The code is organized by processing stage:

```
ivt_filter/
├── preprocessing/   # Gap fill, eye selection, smoothing
├── processing/      # Velocity calculation, classification
├── postprocessing/  # Merge fixations, discard short ones
├── evaluation/      # Metrics against ground truth (sample-level + event IoU)
├── config/          # Configuration management
├── strategies/      # Algorithm implementations
└── utils/           # Helper functions
```

Most users just need the CLI (`python -m ivt_filter.cli`).

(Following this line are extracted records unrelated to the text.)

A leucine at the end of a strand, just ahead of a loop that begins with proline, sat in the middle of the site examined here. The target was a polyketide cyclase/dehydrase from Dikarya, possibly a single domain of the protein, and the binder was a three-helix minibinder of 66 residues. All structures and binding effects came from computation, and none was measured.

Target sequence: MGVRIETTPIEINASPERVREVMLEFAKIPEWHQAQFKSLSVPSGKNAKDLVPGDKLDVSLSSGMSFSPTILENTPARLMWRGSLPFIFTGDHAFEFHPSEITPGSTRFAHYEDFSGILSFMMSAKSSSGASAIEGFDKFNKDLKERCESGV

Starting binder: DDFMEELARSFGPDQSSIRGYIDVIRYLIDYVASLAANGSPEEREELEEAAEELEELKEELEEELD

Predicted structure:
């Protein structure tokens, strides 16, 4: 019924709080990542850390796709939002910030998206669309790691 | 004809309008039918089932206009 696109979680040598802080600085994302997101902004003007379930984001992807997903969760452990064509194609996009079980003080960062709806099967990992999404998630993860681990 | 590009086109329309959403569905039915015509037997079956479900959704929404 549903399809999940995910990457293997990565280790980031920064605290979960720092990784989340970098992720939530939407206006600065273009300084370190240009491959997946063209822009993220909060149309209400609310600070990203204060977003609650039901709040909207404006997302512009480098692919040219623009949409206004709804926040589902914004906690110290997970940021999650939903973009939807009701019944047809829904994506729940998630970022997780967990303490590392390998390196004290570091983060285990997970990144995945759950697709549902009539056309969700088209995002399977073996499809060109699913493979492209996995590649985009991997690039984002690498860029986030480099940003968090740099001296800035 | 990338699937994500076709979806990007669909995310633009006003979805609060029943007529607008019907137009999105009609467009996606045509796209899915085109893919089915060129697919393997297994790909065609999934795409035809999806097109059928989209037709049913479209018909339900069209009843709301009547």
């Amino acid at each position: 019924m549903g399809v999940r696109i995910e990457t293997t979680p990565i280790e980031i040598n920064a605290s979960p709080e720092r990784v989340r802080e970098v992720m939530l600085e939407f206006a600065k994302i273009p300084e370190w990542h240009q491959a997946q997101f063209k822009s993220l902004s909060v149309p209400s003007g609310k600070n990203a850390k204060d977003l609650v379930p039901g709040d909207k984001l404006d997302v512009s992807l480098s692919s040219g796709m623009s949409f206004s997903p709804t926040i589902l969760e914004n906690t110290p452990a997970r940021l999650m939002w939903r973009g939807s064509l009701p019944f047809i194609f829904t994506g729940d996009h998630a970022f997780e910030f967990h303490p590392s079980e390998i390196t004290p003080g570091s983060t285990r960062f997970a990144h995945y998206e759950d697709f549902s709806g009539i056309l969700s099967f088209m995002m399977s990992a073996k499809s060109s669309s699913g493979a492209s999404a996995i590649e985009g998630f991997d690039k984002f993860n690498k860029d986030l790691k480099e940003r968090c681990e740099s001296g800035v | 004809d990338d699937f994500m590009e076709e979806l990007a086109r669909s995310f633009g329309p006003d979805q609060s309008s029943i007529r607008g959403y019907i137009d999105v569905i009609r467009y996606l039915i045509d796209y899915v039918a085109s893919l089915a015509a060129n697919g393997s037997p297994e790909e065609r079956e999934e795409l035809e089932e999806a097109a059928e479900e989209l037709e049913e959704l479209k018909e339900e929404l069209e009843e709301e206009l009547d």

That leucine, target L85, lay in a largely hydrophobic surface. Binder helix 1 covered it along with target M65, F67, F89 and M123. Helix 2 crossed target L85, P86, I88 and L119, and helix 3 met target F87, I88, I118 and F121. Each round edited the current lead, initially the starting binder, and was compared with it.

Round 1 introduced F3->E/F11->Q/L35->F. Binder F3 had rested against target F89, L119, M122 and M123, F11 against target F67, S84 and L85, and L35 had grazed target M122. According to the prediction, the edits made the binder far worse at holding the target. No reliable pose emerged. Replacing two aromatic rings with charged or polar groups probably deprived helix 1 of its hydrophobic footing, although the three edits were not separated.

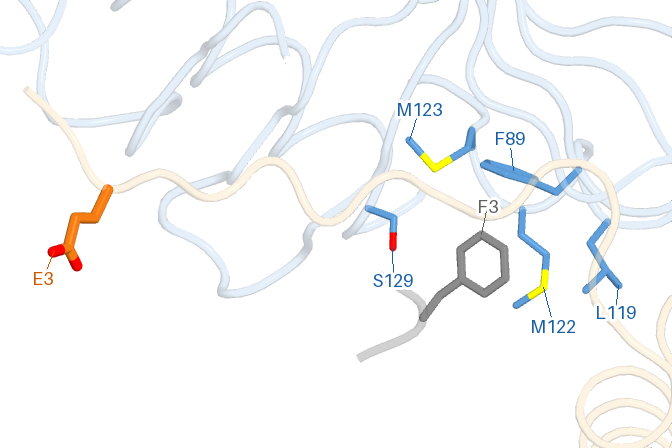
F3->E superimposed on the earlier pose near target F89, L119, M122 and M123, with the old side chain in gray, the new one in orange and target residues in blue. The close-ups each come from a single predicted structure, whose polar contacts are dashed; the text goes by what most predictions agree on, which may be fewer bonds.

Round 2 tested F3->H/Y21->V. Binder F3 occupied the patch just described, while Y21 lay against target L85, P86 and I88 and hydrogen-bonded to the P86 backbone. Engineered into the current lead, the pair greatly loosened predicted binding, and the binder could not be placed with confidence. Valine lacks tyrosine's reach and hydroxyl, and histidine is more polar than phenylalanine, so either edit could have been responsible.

Developers can import modules directly:

```python
from ivt_filter import compute_olsen_velocity, apply_ivt_classifier
from ivt_filter.postprocessing.merge_fixations import merge_adjacent_fixations
from ivt_filter.evaluation.event_iou import compute_event_iou_metrics

# ... use functions directly
```

---

## References

- Olsen, A. (2012). *The Tobii I-VT Fixation Filter*
- Salvucci, D. D., & Goldberg, J. H. (2000). *Identifying fixations and saccades in eye-tracking protocols*
- Startsev, M., & Zemblys, R. (2022). *Evaluating eye movement event detection: A review of the state of the art*. Behavior Research Methods, 54, 1653–1714. https://doi.org/10.3758/s13428-021-01763-7

---

## License

MIT License. See [LICENSE](LICENSE) for details.